■ Task goal
Write the entries out again exactly as they stand, but without the pictures.

Collected data:
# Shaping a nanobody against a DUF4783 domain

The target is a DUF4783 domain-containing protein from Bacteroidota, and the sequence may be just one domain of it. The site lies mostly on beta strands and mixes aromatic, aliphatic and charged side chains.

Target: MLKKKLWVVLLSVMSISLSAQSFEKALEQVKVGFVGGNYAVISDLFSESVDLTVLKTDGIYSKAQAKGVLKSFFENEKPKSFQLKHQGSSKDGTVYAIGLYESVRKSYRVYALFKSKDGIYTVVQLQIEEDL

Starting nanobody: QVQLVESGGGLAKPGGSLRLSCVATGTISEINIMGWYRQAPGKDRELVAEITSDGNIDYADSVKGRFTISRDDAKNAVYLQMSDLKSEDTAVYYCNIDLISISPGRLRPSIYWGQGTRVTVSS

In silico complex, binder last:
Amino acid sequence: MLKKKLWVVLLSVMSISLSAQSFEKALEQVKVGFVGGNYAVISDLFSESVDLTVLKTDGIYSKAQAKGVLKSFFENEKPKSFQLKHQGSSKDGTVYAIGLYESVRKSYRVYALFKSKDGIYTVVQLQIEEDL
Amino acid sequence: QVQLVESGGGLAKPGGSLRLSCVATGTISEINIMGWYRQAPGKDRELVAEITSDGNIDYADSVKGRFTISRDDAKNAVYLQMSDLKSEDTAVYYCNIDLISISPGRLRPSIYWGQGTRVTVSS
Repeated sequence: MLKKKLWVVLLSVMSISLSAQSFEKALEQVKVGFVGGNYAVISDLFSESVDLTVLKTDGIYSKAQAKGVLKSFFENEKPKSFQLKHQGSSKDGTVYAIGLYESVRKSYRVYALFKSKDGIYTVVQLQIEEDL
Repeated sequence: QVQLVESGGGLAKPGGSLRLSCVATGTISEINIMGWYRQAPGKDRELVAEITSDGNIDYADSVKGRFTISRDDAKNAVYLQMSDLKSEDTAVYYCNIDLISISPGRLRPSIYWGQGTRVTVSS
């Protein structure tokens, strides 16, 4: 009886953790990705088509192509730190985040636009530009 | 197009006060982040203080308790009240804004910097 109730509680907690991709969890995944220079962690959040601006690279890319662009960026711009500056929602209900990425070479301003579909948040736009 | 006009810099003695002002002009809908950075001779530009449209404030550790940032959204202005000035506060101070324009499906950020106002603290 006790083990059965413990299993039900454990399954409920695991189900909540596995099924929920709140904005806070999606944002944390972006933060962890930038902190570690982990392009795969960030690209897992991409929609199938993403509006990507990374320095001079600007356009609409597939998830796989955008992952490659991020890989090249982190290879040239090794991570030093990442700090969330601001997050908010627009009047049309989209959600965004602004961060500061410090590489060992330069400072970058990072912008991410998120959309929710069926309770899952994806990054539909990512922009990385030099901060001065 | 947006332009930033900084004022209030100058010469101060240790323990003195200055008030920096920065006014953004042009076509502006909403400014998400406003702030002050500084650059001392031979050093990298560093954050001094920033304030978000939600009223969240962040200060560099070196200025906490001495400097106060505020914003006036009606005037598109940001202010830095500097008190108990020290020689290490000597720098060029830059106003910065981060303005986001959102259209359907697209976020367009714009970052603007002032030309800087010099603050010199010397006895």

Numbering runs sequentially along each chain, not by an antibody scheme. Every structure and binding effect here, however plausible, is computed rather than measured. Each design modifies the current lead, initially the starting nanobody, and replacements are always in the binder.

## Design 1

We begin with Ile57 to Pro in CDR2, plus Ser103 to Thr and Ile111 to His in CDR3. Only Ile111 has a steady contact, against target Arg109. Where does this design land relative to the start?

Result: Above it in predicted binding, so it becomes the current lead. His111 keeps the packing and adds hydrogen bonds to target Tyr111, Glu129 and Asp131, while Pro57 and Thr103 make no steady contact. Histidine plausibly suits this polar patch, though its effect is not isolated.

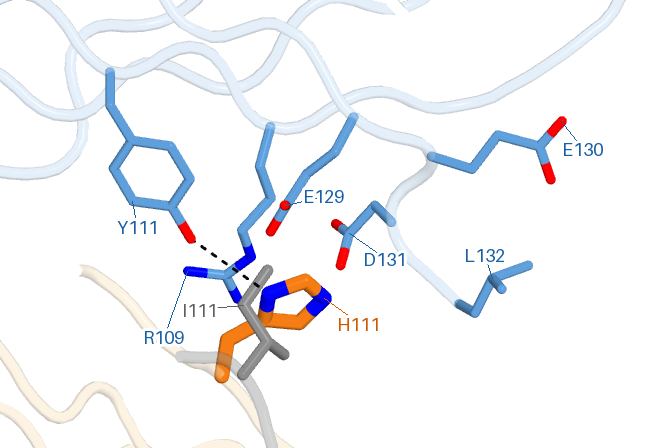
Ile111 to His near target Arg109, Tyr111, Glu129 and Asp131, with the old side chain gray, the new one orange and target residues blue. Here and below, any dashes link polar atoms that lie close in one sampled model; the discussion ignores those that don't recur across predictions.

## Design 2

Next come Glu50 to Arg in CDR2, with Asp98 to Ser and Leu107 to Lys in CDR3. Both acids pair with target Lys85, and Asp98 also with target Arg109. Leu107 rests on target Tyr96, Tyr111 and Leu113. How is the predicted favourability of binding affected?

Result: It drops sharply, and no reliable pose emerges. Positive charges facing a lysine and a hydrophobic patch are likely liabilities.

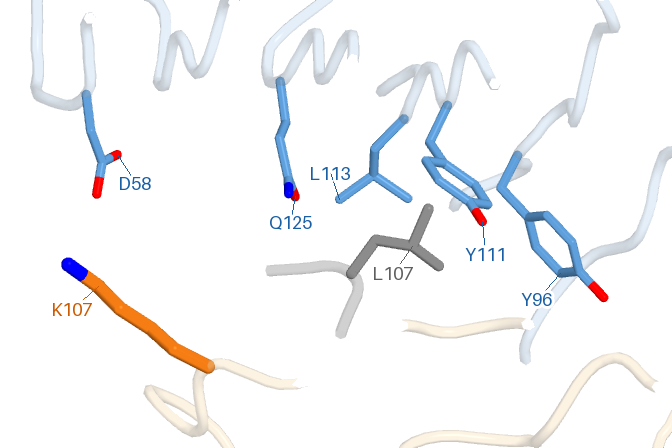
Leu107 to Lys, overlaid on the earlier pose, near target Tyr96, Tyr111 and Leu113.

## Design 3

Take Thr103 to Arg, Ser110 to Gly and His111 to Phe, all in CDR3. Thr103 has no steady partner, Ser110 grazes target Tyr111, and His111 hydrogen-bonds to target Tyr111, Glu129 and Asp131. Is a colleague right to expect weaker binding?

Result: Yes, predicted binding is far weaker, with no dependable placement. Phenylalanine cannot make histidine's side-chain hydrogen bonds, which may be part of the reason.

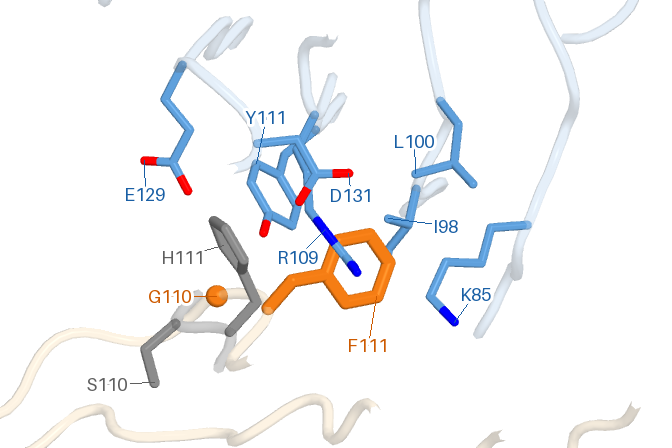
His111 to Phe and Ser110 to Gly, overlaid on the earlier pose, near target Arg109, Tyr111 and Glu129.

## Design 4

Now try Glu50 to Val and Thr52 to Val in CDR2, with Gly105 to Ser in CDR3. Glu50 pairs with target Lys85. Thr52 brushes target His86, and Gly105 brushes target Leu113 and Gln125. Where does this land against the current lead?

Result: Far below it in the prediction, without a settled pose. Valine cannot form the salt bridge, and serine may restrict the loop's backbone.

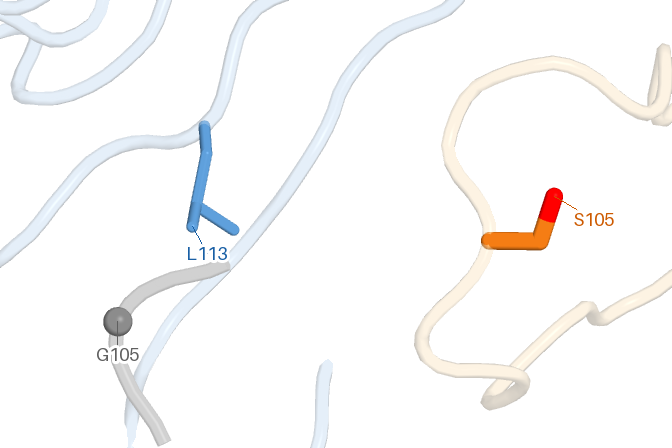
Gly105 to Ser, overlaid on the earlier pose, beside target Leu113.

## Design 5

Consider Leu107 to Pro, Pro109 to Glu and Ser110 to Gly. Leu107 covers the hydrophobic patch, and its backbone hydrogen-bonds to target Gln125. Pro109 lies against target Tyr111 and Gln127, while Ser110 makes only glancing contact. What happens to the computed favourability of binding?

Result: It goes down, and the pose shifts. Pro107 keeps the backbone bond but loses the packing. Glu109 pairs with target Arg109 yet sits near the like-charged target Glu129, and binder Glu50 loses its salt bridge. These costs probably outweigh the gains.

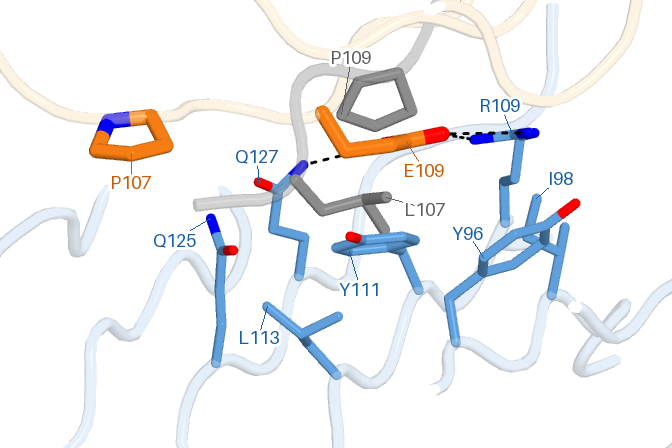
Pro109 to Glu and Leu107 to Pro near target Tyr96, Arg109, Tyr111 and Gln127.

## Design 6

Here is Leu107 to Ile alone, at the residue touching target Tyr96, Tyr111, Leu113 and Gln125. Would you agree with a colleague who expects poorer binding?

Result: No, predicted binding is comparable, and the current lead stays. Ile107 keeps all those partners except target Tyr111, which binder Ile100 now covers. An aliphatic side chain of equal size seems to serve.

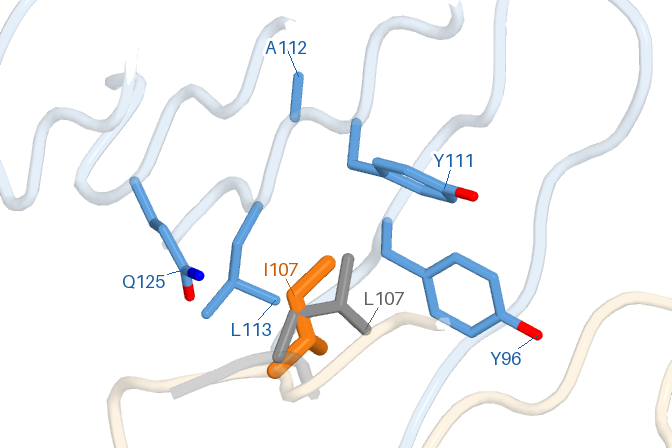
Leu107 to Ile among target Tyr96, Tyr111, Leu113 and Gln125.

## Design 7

■ Exercise solution
# Shaping a nanobody against a DUF4783 domain

The target is a DUF4783 domain-containing protein from Bacteroidota, and the sequence may be just one domain of it. The site lies mostly on beta strands and mixes aromatic, aliphatic and charged side chains.

Target: MLKKKLWVVLLSVMSISLSAQSFEKALEQVKVGFVGGNYAVISDLFSESVDLTVLKTDGIYSKAQAKGVLKSFFENEKPKSFQLKHQGSSKDGTVYAIGLYESVRKSYRVYALFKSKDGIYTVVQLQIEEDL

Starting nanobody: QVQLVESGGGLAKPGGSLRLSCVATGTISEINIMGWYRQAPGKDRELVAEITSDGNIDYADSVKGRFTISRDDAKNAVYLQMSDLKSEDTAVYYCNIDLISISPGRLRPSIYWGQGTRVTVSS

In silico complex, binder last:
Amino acid sequence: MLKKKLWVVLLSVMSISLSAQSFEKALEQVKVGFVGGNYAVISDLFSESVDLTVLKTDGIYSKAQAKGVLKSFFENEKPKSFQLKHQGSSKDGTVYAIGLYESVRKSYRVYALFKSKDGIYTVVQLQIEEDL
Amino acid sequence: QVQLVESGGGLAKPGGSLRLSCVATGTISEINIMGWYRQAPGKDRELVAEITSDGNIDYADSVKGRFTISRDDAKNAVYLQMSDLKSEDTAVYYCNIDLISISPGRLRPSIYWGQGTRVTVSS
Repeated sequence: MLKKKLWVVLLSVMSISLSAQSFEKALEQVKVGFVGGNYAVISDLFSESVDLTVLKTDGIYSKAQAKGVLKSFFENEKPKSFQLKHQGSSKDGTVYAIGLYESVRKSYRVYALFKSKDGIYTVVQLQIEEDL
Repeated sequence: QVQLVESGGGLAKPGGSLRLSCVATGTISEINIMGWYRQAPGKDRELVAEITSDGNIDYADSVKGRFTISRDDAKNAVYLQMSDLKSEDTAVYYCNIDLISISPGRLRPSIYWGQGTRVTVSS
């Protein structure tokens, strides 16, 4: 009886953790990705088509192509730190985040636009530009 | 197009006060982040203080308790009240804004910097 109730509680907690991709969890995944220079962690959040601006690279890319662009960026711009500056929602209900990425070479301003579909948040736009 | 006009810099003695002002002009809908950075001779530009449209404030550790940032959204202005000035506060101070324009499906950020106002603290 006790083990059965413990299993039900454990399954409920695991189900909540596995099924929920709140904005806070999606944002944390972006933060962890930038902190570690982990392009795969960030690209897992991409929609199938993403509006990507990374320095001079600007356009609409597939998830796989955008992952490659991020890989090249982190290879040239090794991570030093990442700090969330601001997050908010627009009047049309989209959600965004602004961060500061410090590489060992330069400072970058990072912008991410998120959309929710069926309770899952994806990054539909990512922009990385030099901060001065 | 947006332009930033900084004022209030100058010469101060240790323990003195200055008030920096920065006014953004042009076509502006909403400014998400406003702030002050500084650059001392031979050093990298560093954050001094920033304030978000939600009223969240962040200060560099070196200025906490001495400097106060505020914003006036009606005037598109940001202010830095500097008190108990020290020689290490000597720098060029830059106003910065981060303005986001959102259209359907697209976020367009714009970052603007002032030309800087010099603050010199010397006895």

Numbering runs sequentially along each chain, not by an antibody scheme. Every structure and binding effect here, however plausible, is computed rather than measured. Each design modifies the current lead, initially the starting nanobody, and replacements are always in the binder.

## Design 1

We begin with Ile57 to Pro in CDR2, plus Ser103 to Thr and Ile111 to His in CDR3. Only Ile111 has a steady contact, against target Arg109. Where does this design land relative to the start?

Result: Above it in predicted binding, so it becomes the current lead. His111 keeps the packing and adds hydrogen bonds to target Tyr111, Glu129 and Asp131, while Pro57 and Thr103 make no steady contact. Histidine plausibly suits this polar patch, though its effect is not isolated.

Ile111 to His near target Arg109, Tyr111, Glu129 and Asp131, with the old side chain gray, the new one orange and target residues blue. Here and below, any dashes link polar atoms that lie close in one sampled model; the discussion ignores those that don't recur across predictions.

## Design 2

Next come Glu50 to Arg in CDR2, with Asp98 to Ser and Leu107 to Lys in CDR3. Both acids pair with target Lys85, and Asp98 also with target Arg109. Leu107 rests on target Tyr96, Tyr111 and Leu113. How is the predicted favourability of binding affected?

Result: It drops sharply, and no reliable pose emerges. Positive charges facing a lysine and a hydrophobic patch are likely liabilities.

Leu107 to Lys, overlaid on the earlier pose, near target Tyr96, Tyr111 and Leu113.

## Design 3

Take Thr103 to Arg, Ser110 to Gly and His111 to Phe, all in CDR3. Thr103 has no steady partner, Ser110 grazes target Tyr111, and His111 hydrogen-bonds to target Tyr111, Glu129 and Asp131. Is a colleague right to expect weaker binding?

Result: Yes, predicted binding is far weaker, with no dependable placement. Phenylalanine cannot make histidine's side-chain hydrogen bonds, which may be part of the reason.

His111 to Phe and Ser110 to Gly, overlaid on the earlier pose, near target Arg109, Tyr111 and Glu129.

## Design 4

Now try Glu50 to Val and Thr52 to Val in CDR2, with Gly105 to Ser in CDR3. Glu50 pairs with target Lys85. Thr52 brushes target His86, and Gly105 brushes target Leu113 and Gln125. Where does this land against the current lead?

Result: Far below it in the prediction, without a settled pose. Valine cannot form the salt bridge, and serine may restrict the loop's backbone.

Gly105 to Ser, overlaid on the earlier pose, beside target Leu113.

## Design 5

Consider Leu107 to Pro, Pro109 to Glu and Ser110 to Gly. Leu107 covers the hydrophobic patch, and its backbone hydrogen-bonds to target Gln125. Pro109 lies against target Tyr111 and Gln127, while Ser110 makes only glancing contact. What happens to the computed favourability of binding?

Result: It goes down, and the pose shifts. Pro107 keeps the backbone bond but loses the packing. Glu109 pairs with target Arg109 yet sits near the like-charged target Glu129, and binder Glu50 loses its salt bridge. These costs probably outweigh the gains.

Pro109 to Glu and Leu107 to Pro near target Tyr96, Arg109, Tyr111 and Gln127.

## Design 6

Here is Leu107 to Ile alone, at the residue touching target Tyr96, Tyr111, Leu113 and Gln125. Would you agree with a colleague who expects poorer binding?

Result: No, predicted binding is comparable, and the current lead stays. Ile107 keeps all those partners except target Tyr111, which binder Ile100 now covers. An aliphatic side chain of equal size seems to serve.

Leu107 to Ile among target Tyr96, Tyr111, Leu113 and Gln125.

## Design 7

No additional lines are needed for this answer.